An independent cinema group
10-Jan-2018 – 223p – £156.2m – PER 45.5
Still can’t justify the valuation here.
14-Mar-2018 – 193p – £135.2m – PER 39.4
Results For The 12 Months To End December 2017 – Revenue up 37% to £40.6m (2016: £29.6m) and Adjusted EBITDA up 67% to £6.6m (2016: £4.0m).
I just can’t get to this racy valuation here, are cinema’s not going to become less popular (like the high street, it’s easier to shop on-line as it is to watch a movie on-line – Sure there’s that shopping looky touchy, feel experience like cinema has it’s attractions but it didn’t help the high street).
19-Jul-2018 – 204p – £143.2m – PER 29.6
Starting to actually like this a little more (EPS forecasts are great and if in-line, could justify this rating) but I just can’t get away from the fact so many people are preferring on-line (at home) services these days.

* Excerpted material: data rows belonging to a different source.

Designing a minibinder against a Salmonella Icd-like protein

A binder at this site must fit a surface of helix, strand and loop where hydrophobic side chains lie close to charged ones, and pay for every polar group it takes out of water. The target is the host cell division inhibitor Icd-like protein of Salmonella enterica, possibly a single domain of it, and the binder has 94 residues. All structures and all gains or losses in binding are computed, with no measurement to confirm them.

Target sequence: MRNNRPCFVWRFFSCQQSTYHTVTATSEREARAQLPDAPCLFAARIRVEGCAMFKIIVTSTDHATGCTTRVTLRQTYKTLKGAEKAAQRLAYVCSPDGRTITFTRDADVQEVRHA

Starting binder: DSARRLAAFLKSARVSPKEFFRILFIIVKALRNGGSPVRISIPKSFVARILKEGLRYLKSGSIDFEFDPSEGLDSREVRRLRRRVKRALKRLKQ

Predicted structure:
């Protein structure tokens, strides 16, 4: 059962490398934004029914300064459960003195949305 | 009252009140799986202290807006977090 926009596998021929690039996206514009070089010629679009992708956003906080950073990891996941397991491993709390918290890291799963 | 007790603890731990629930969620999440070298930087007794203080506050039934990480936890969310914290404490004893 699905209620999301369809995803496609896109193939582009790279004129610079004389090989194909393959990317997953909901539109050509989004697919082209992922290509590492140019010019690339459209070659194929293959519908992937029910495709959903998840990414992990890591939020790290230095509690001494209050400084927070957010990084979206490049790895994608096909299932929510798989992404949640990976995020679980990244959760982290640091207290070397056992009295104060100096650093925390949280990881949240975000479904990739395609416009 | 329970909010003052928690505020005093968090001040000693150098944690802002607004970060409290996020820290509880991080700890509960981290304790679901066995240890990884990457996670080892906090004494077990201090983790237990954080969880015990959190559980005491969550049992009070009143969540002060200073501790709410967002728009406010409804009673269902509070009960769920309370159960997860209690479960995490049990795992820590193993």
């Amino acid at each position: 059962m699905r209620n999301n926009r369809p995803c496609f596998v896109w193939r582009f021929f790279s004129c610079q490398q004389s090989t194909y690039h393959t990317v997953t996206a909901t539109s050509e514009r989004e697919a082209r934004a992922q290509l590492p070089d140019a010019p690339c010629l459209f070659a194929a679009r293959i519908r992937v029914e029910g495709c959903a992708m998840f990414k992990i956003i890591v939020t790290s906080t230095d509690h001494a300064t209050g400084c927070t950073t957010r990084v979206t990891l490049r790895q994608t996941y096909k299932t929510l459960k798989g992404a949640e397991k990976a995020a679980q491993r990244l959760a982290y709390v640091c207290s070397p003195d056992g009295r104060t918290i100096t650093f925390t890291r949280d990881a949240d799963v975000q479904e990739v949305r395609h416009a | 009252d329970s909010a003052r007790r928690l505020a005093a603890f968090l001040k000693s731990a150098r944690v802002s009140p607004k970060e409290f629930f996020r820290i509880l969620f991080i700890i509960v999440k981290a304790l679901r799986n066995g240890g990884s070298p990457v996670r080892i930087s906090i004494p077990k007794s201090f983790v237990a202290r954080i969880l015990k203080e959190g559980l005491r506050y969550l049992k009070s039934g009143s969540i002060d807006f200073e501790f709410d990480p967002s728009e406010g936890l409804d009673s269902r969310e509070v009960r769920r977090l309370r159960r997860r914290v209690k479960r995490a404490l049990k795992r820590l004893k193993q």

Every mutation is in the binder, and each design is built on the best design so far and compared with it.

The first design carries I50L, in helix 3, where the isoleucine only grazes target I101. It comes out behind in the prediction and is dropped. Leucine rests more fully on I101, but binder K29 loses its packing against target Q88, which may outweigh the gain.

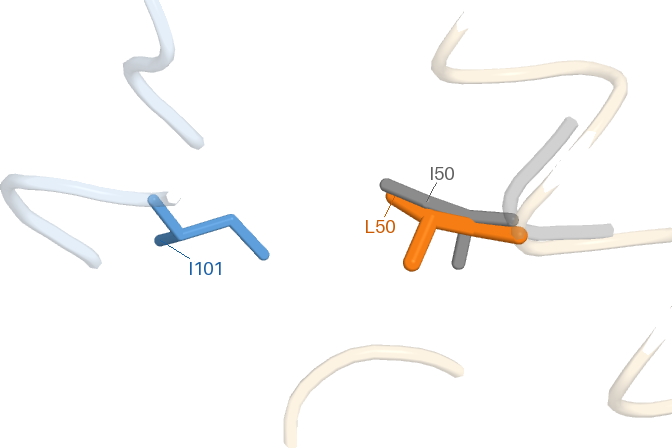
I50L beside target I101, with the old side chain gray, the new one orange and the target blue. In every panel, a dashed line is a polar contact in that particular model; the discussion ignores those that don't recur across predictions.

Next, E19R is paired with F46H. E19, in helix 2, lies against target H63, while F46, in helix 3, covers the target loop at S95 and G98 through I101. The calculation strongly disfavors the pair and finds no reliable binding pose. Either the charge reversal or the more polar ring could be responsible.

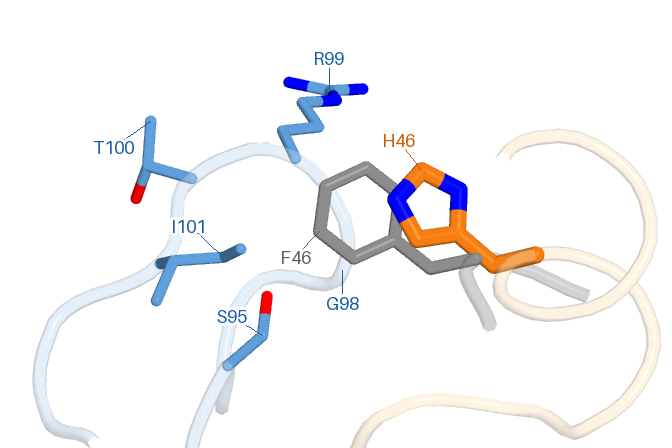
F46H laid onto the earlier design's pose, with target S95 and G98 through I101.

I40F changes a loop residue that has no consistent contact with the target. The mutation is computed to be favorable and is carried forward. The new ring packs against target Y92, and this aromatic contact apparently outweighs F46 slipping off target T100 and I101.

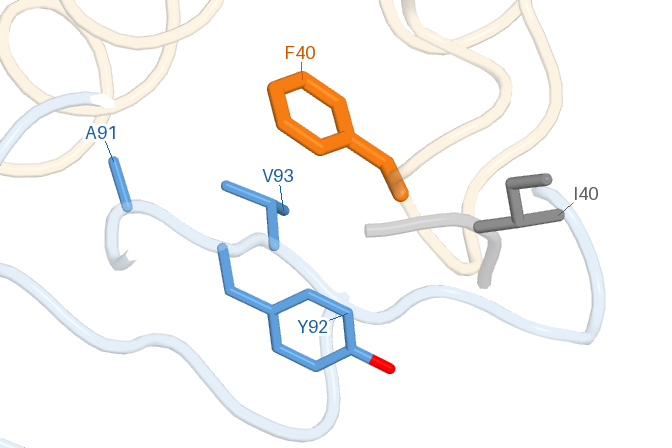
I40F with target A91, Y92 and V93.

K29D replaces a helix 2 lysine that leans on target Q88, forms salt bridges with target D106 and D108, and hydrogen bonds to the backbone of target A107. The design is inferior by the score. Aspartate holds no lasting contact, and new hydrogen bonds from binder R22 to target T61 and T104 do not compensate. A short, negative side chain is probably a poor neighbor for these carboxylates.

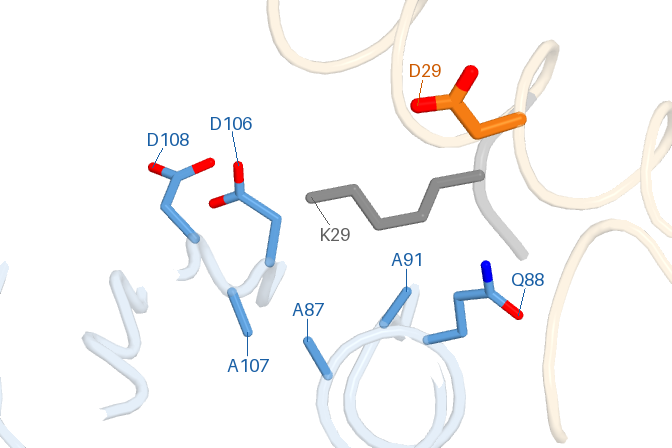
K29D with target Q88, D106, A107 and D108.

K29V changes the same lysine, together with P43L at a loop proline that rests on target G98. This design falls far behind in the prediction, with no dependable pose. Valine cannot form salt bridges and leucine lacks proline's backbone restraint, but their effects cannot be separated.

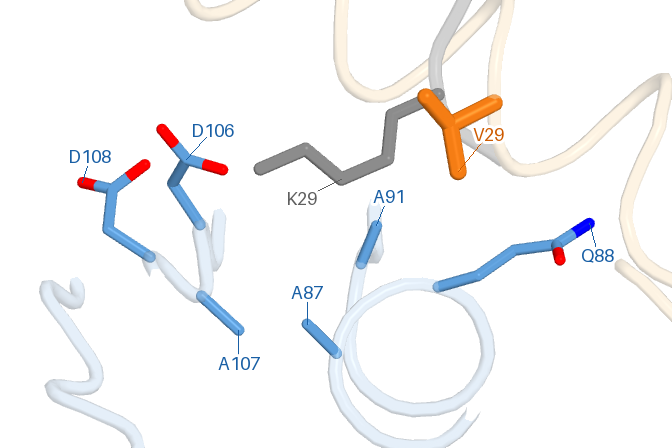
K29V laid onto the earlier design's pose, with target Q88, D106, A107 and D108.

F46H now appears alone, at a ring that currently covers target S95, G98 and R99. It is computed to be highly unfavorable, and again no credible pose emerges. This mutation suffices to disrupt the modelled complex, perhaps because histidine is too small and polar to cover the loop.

I remain Neutral but am tempted.
5-Sep-2018 – 218p – £153.1m – PER 30.2
Interim Results For The 6 Months To 5th July 2018 – Revenue up 32% to £24.9m (H1 2017: £18.8m), Adjusted EBITDA up 35% to £4.1m (H1 2016: £3.0m), 1 new venue (now 22 venues operating 69 screens) with 12 new venues committed. Trading since the period end has continued in-line.
Looks OK and tempted as I am here – I remain Neutral for now. Still wary of more and more watching content on-line rather than going out.
17-Jan-2019 – 204p – £145m – PER 53.7
Trading Update For The 53 Weeks To 3rd January 2019 – Trading continues to be in-line.
Perhaps overvalued based on the on-going movement to on-line viewing, could be wrong though!